NYの築200年以上の建築物の廃材(よって材料費はタダ)を、ギターとして蘇らせることに情熱を燃やす職人リックの店の物語。「42 Carmine Street」でググれば 、ストリートビューで見ることができるが、平凡な通りに面した小さな店に見える。

アコースティック・ギターも多数あるようだが、映画では話はエレキに集中する。さすがにネック部分は普通にきれいに仕上げてあるが、ボディはまさに廃材というものも散見する。材の継ぎ目あり、節や模様あり、表面にはキズや凹凸あり・・・。
ピックアップがたった一つのものもあった。
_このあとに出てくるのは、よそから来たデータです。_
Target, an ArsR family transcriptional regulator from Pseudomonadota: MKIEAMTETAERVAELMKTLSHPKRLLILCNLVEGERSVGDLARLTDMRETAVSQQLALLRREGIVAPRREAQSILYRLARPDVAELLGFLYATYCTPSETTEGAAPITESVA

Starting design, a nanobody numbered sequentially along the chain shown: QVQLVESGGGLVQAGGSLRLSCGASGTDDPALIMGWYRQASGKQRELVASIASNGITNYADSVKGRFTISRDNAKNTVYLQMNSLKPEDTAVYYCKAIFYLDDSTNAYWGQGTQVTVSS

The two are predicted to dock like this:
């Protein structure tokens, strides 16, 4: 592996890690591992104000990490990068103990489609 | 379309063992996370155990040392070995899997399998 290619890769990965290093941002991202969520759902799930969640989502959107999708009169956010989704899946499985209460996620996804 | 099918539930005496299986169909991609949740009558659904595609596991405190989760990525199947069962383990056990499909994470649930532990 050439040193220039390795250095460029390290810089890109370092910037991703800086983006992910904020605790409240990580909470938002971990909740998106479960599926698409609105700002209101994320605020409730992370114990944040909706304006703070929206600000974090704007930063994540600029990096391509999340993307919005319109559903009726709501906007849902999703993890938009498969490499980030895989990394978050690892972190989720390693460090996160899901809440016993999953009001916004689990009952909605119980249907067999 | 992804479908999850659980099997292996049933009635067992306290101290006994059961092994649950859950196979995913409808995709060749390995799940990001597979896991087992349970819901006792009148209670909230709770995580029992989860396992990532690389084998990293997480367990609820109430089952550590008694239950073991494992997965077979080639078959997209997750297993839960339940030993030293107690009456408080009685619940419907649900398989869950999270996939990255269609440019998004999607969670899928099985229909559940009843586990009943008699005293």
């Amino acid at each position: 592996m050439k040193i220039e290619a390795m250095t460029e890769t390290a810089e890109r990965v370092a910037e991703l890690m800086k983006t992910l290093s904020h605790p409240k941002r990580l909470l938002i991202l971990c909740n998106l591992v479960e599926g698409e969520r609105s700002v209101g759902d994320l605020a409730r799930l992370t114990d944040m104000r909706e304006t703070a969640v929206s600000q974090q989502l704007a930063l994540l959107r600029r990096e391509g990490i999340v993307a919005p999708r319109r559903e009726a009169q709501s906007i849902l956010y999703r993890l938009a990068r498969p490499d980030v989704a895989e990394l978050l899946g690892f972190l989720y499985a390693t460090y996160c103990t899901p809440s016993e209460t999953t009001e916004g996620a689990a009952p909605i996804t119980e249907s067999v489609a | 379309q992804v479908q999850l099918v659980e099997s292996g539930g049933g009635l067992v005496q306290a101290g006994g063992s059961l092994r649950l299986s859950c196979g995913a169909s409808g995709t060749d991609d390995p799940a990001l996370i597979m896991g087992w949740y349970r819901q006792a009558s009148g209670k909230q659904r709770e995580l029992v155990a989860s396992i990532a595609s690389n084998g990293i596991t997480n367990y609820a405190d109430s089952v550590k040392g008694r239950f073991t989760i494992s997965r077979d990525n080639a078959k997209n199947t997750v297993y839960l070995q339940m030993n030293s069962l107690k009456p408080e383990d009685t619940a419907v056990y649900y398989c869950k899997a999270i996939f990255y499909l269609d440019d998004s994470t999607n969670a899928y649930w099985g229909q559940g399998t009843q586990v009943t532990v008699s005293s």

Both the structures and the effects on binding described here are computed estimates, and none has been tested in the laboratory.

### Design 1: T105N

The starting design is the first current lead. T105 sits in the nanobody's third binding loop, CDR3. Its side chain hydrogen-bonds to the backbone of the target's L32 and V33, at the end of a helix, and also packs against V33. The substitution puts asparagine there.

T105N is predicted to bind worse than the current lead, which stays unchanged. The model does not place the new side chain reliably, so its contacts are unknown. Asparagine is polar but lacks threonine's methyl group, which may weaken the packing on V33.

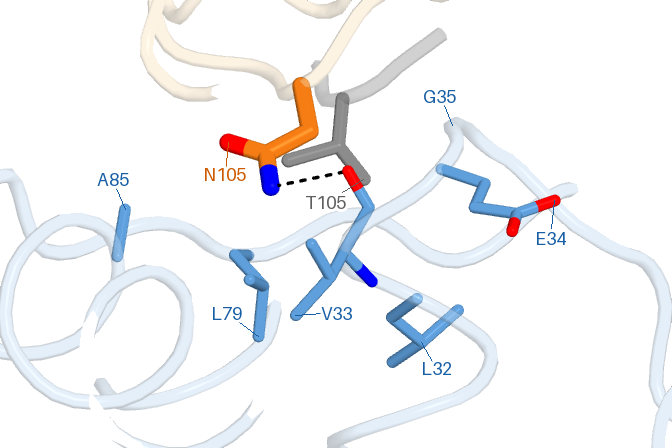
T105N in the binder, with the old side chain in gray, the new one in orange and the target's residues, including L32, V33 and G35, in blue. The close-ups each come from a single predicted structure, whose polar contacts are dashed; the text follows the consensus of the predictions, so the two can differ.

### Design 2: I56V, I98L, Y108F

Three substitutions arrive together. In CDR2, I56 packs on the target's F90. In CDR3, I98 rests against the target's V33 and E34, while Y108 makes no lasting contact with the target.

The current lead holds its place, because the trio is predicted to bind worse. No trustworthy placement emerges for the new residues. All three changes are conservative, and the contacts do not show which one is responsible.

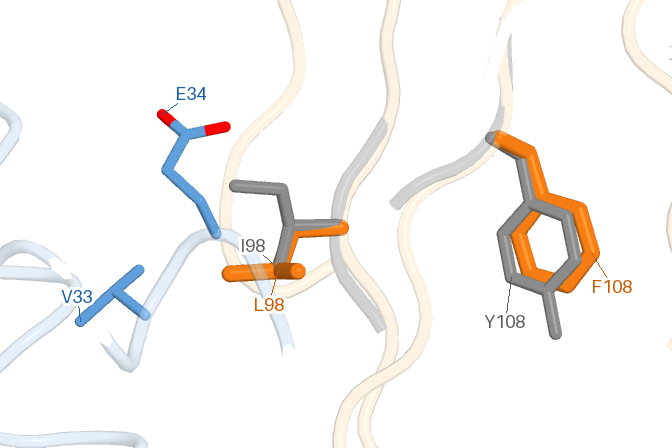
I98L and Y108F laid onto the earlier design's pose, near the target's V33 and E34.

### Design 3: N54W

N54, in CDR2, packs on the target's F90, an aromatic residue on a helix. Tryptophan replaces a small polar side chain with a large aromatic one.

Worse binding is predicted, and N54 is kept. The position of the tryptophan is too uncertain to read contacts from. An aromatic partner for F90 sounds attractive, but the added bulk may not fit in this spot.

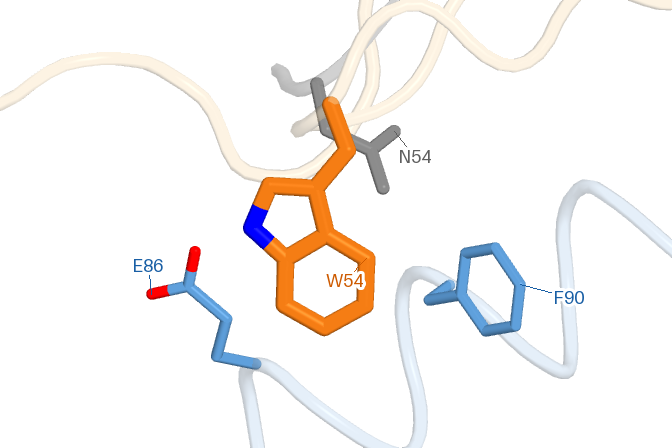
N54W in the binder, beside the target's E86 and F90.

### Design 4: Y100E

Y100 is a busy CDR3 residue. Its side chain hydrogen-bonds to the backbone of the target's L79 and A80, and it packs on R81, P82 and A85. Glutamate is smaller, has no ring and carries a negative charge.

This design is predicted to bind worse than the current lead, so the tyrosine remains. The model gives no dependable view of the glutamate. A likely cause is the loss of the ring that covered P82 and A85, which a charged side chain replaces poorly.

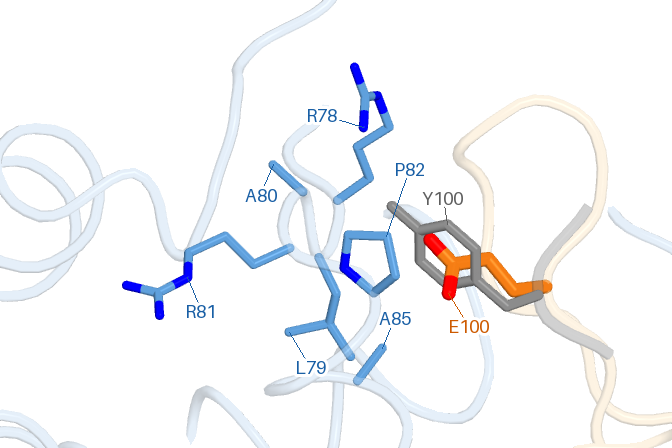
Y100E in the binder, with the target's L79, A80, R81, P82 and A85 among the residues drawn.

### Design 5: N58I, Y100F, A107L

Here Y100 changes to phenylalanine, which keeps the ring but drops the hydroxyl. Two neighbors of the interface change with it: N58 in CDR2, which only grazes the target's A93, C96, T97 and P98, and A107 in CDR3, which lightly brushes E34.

また、弟子のシンディは、元グラフィックアーティストのようで、焦がして絵を焼き付けるなど、自由なギターが手作りで生まれている店だ。

こういうギターは、エフェクトを抑えて、生の音をそのまま増幅し、いかにも材木で反響・共鳴しているといった感じの響きを堪能した方が良いように思われた。
音響学的には、決して優等生ではない異端児だろうが、要は、誰がどう弾くかである。名人が弾けば、独特の味わいを持つ「Great Vibration」を聞かせるのだ。

実際の制作過程はあまり映されず(ちょっと期待外れだった)、(事情通の人は別として)一般の鑑賞者には80分の長さは必要ない感じなので減点したが、観ていて、いや、聴いていて至福の時間であった。